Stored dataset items
+++
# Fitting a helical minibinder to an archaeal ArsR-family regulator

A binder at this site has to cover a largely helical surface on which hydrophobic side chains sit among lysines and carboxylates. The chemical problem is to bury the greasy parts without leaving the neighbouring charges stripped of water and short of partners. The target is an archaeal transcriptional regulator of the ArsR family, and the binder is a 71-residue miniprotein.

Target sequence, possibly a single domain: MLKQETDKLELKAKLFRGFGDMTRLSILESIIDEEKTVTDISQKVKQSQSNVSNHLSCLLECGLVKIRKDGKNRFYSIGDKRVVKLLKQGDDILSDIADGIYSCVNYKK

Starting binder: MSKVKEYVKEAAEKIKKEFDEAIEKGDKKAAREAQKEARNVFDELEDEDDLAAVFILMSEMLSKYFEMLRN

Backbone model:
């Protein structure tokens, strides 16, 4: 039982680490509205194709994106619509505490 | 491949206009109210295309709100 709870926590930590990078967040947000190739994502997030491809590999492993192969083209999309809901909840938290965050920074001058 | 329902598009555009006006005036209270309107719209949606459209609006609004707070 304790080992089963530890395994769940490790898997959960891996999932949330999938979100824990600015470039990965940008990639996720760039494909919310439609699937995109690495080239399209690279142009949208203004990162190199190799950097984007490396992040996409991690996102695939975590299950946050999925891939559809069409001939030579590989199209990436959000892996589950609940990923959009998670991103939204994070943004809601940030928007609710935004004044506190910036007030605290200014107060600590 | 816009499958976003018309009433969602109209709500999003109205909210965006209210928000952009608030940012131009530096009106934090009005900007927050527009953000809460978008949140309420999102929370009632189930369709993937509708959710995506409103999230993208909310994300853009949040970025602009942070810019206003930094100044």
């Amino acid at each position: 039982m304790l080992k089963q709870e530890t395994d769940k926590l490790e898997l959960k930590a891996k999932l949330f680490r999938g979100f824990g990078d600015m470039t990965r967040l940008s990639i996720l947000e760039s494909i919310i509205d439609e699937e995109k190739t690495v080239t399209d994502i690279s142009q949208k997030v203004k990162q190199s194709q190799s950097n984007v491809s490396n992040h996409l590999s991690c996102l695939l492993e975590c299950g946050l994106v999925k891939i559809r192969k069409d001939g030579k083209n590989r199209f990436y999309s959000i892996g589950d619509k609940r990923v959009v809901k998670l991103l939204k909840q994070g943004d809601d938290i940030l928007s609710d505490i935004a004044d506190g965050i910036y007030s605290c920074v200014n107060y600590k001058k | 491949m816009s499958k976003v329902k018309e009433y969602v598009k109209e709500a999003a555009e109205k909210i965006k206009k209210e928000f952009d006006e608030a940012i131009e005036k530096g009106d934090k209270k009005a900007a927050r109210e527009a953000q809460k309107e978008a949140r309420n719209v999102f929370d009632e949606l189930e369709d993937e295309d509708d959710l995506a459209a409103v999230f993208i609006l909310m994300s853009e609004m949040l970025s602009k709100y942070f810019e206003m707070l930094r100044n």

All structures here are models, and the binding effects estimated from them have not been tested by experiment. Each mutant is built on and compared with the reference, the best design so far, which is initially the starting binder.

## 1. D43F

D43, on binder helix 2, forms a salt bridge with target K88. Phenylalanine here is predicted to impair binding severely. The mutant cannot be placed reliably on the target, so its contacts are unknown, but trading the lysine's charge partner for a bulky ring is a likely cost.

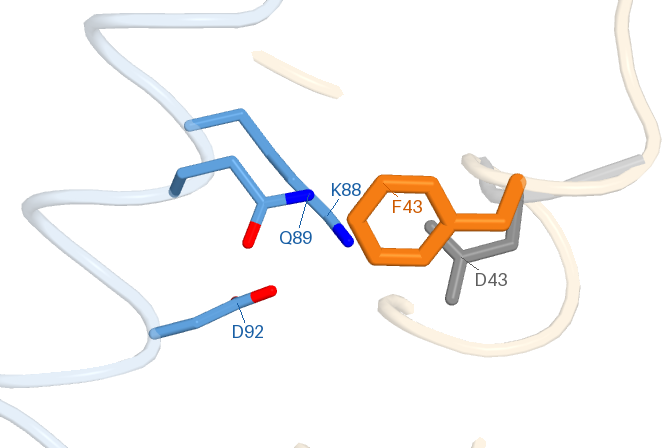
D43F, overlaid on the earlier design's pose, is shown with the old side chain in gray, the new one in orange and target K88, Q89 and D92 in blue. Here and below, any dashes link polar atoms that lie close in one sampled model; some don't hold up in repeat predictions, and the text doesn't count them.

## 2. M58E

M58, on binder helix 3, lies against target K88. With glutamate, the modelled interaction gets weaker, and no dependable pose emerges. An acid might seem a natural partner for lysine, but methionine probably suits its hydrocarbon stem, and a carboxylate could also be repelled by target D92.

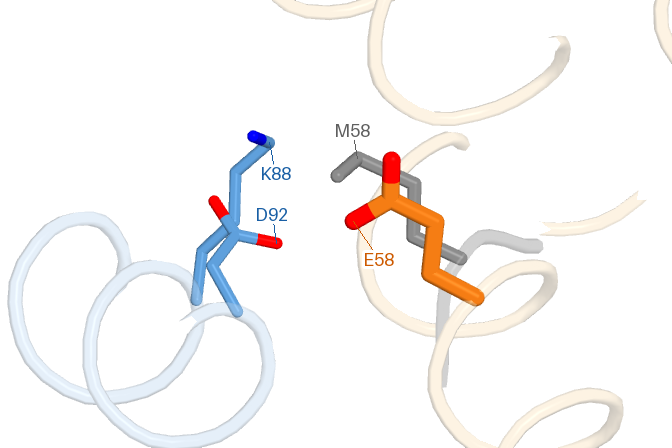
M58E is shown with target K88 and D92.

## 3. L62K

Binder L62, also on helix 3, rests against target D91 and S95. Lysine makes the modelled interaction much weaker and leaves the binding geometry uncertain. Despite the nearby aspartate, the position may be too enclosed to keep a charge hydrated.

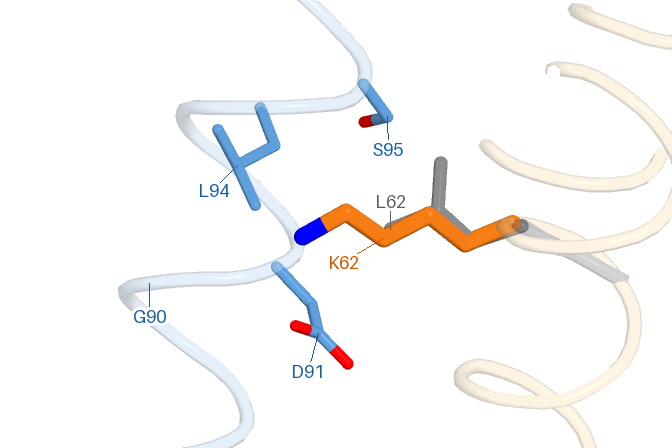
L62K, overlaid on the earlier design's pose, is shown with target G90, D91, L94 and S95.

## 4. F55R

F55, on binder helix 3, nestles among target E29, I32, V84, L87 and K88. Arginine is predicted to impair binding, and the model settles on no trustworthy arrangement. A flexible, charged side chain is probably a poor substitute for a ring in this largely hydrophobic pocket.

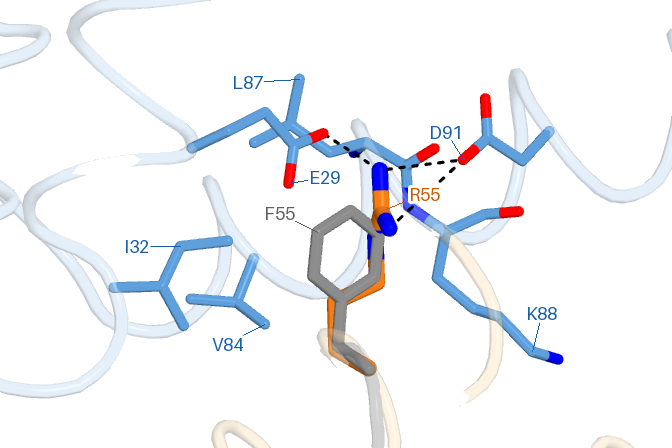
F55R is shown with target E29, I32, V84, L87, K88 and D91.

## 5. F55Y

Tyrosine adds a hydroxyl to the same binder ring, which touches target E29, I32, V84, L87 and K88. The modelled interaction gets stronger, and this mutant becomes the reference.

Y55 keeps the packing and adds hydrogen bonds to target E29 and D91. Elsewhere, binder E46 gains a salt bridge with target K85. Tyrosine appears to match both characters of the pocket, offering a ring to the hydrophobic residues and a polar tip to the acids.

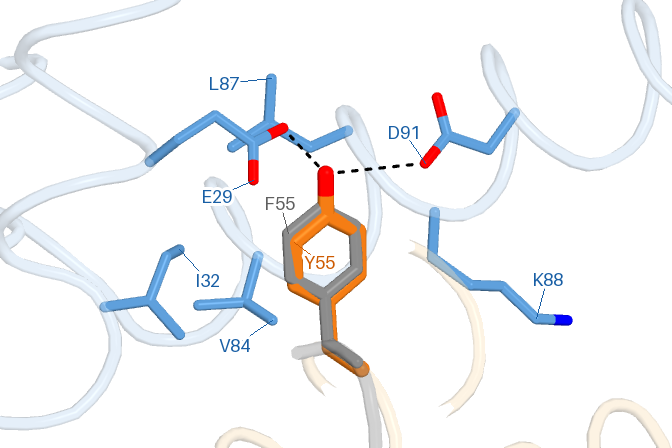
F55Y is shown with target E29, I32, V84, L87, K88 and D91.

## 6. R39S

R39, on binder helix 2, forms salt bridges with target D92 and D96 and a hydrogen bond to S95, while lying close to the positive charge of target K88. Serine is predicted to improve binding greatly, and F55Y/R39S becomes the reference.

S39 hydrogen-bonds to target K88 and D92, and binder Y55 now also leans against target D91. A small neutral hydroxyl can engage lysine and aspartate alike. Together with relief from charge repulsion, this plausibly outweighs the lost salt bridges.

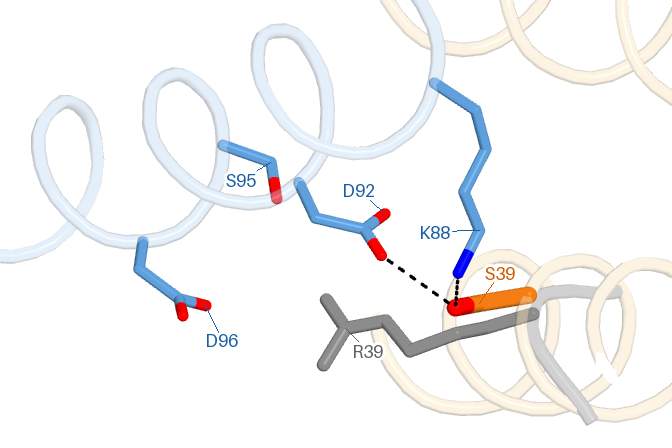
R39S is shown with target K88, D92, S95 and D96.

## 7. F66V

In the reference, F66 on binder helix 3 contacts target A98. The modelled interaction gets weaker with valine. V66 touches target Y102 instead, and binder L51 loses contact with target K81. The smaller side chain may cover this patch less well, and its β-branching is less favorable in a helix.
+++
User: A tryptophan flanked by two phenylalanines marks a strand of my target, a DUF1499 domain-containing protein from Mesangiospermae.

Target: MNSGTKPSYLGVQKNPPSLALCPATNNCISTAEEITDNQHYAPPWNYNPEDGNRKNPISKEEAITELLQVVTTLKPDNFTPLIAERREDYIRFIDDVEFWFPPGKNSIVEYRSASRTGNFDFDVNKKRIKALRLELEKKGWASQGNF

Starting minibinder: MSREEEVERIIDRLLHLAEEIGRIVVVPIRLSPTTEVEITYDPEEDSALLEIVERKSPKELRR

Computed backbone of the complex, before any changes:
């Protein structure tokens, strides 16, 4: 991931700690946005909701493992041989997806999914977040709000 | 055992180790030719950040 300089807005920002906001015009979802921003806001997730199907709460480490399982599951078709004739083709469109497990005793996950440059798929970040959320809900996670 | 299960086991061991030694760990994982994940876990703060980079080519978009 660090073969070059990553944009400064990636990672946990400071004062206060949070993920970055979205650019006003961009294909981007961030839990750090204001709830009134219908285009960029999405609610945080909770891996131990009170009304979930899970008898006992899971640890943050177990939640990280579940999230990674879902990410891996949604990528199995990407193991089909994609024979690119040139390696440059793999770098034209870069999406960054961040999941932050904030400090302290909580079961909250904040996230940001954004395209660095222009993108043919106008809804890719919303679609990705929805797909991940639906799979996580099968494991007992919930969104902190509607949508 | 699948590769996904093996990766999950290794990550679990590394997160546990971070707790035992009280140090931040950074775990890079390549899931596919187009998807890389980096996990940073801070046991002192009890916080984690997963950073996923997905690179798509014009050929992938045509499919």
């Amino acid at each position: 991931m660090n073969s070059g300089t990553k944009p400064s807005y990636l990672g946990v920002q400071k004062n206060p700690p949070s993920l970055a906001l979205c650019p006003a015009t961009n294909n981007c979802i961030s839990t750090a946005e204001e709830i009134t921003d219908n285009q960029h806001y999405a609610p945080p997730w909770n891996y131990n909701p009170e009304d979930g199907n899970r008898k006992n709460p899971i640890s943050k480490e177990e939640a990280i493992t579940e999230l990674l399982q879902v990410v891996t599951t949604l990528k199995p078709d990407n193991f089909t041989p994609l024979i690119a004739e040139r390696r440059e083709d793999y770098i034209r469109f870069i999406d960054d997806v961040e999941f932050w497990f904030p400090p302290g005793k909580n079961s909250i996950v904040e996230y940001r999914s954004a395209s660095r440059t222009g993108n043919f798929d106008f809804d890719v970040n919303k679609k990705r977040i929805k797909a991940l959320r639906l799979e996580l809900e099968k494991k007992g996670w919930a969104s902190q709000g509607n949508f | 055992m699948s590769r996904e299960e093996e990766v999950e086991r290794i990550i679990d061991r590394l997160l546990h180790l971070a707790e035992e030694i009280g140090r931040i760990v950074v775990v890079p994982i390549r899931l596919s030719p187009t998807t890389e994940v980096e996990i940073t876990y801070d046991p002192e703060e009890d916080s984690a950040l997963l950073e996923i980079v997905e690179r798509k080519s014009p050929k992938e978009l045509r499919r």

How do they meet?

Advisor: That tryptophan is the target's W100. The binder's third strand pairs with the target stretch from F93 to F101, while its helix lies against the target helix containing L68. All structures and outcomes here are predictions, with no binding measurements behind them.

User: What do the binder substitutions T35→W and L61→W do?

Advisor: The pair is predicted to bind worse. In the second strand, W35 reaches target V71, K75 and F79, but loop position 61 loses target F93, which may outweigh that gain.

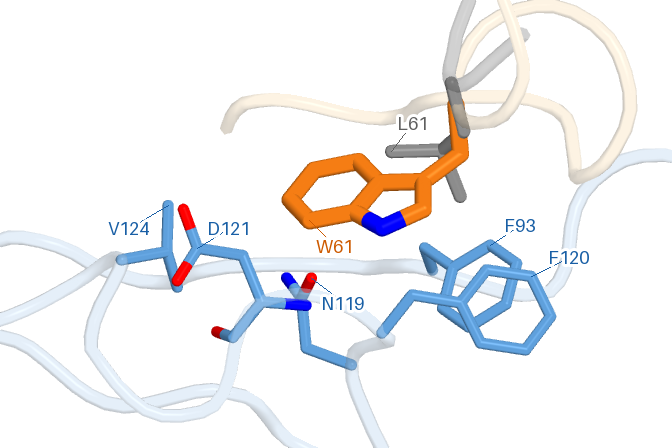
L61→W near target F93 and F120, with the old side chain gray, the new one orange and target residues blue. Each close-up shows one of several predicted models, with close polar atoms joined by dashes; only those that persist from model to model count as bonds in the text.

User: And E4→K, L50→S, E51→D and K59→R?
+++
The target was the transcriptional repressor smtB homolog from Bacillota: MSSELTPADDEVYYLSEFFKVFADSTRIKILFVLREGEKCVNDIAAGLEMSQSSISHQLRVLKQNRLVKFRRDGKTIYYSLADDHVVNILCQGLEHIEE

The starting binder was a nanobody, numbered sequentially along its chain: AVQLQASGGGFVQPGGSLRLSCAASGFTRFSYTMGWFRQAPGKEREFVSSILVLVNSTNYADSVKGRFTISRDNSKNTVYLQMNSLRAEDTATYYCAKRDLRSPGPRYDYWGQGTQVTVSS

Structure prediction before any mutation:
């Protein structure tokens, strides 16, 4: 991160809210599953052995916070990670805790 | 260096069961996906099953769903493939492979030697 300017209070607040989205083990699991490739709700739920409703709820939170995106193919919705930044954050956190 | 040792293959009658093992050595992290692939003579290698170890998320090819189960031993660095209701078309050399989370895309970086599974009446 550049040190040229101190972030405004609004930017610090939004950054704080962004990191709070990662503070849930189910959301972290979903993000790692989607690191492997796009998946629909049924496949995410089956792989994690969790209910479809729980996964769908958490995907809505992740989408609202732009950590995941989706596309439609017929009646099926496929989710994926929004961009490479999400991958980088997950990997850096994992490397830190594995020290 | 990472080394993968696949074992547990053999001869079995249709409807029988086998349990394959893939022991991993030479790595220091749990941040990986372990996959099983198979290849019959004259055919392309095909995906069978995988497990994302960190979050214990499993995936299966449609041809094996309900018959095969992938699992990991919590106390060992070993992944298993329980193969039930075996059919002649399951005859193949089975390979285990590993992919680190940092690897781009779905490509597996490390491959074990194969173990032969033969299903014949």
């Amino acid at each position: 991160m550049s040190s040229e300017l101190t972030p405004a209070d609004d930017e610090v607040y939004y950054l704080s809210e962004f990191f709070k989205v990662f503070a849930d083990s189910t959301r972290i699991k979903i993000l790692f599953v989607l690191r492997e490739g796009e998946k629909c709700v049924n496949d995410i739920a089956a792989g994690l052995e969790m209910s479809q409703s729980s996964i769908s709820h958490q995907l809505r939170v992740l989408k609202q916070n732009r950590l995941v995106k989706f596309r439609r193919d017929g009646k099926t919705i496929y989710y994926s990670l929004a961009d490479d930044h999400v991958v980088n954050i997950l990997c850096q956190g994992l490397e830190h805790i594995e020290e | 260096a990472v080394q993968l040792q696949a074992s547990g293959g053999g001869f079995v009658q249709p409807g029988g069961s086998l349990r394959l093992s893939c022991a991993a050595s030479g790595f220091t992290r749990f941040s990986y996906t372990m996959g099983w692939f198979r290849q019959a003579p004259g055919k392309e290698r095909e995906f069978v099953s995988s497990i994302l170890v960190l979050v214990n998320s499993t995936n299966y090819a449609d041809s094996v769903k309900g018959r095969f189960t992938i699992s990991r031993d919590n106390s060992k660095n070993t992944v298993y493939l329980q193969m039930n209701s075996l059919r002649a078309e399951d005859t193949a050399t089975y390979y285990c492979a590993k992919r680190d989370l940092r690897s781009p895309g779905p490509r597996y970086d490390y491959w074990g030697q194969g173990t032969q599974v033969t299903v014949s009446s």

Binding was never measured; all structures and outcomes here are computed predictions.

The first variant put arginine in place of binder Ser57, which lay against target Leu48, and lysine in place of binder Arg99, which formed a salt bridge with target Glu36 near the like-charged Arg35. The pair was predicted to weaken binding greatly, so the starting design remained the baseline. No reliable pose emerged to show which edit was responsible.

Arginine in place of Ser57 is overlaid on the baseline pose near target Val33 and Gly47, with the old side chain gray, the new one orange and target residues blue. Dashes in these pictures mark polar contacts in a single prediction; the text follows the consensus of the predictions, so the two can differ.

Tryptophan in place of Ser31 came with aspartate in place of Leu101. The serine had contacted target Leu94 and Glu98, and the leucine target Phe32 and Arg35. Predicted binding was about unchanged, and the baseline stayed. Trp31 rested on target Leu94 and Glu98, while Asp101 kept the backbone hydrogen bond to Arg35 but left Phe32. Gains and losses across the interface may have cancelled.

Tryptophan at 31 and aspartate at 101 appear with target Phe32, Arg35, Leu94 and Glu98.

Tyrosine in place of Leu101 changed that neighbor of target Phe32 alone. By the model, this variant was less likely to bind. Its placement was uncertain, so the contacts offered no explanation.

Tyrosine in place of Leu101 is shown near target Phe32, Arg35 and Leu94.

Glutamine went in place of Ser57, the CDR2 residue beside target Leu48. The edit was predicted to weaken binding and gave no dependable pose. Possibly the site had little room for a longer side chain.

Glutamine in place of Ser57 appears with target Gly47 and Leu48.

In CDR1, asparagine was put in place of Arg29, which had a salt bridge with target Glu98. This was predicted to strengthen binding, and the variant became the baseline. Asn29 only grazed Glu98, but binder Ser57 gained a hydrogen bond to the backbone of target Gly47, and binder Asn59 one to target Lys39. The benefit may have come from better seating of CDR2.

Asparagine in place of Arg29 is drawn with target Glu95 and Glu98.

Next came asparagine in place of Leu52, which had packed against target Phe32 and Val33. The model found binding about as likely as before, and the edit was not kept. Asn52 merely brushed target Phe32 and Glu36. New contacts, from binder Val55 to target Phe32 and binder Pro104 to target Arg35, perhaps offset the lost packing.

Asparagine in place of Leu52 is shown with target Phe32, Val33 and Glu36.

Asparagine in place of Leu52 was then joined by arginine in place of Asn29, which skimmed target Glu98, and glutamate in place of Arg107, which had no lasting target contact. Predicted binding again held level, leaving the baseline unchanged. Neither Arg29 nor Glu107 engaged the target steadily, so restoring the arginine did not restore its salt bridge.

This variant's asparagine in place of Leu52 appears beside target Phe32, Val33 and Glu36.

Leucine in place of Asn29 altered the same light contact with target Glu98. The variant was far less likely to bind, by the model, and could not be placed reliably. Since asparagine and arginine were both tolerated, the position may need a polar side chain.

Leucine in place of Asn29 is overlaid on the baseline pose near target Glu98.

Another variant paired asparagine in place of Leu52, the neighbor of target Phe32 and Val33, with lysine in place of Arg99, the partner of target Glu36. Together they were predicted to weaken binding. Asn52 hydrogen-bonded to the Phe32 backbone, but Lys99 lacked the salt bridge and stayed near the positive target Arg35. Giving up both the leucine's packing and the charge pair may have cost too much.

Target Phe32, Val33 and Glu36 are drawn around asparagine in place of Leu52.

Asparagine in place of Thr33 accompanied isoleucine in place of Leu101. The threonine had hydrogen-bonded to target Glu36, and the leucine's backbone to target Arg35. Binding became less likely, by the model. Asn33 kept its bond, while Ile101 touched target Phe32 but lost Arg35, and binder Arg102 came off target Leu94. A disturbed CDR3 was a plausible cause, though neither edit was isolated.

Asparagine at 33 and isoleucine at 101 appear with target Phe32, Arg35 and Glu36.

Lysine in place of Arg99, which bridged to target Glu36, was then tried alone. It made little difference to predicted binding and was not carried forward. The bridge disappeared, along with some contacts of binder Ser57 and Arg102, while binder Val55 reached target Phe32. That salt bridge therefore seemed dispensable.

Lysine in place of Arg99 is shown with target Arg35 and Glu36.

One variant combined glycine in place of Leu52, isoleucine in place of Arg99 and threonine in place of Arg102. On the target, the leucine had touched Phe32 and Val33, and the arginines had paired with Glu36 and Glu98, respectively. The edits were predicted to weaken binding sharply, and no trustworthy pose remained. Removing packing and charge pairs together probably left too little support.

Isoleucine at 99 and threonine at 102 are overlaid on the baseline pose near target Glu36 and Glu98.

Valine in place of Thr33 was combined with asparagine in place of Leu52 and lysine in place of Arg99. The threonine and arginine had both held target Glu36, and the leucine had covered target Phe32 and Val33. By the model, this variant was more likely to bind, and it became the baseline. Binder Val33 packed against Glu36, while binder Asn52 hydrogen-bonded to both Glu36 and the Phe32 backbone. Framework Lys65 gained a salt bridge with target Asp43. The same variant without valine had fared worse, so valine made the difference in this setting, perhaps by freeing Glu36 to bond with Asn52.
+++
- _Task directions_
Copy each line above that has the word "containing".

- _Exercise output_
User: A tryptophan flanked by two phenylalanines marks a strand of my target, a DUF1499 domain-containing protein from Mesangiospermae.
Advisor: That tryptophan is the target's W100. The binder's third strand pairs with the target stretch from F93 to F101, while its helix lies against the target helix containing L68. All structures and outcomes here are predictions, with no binding measurements behind them.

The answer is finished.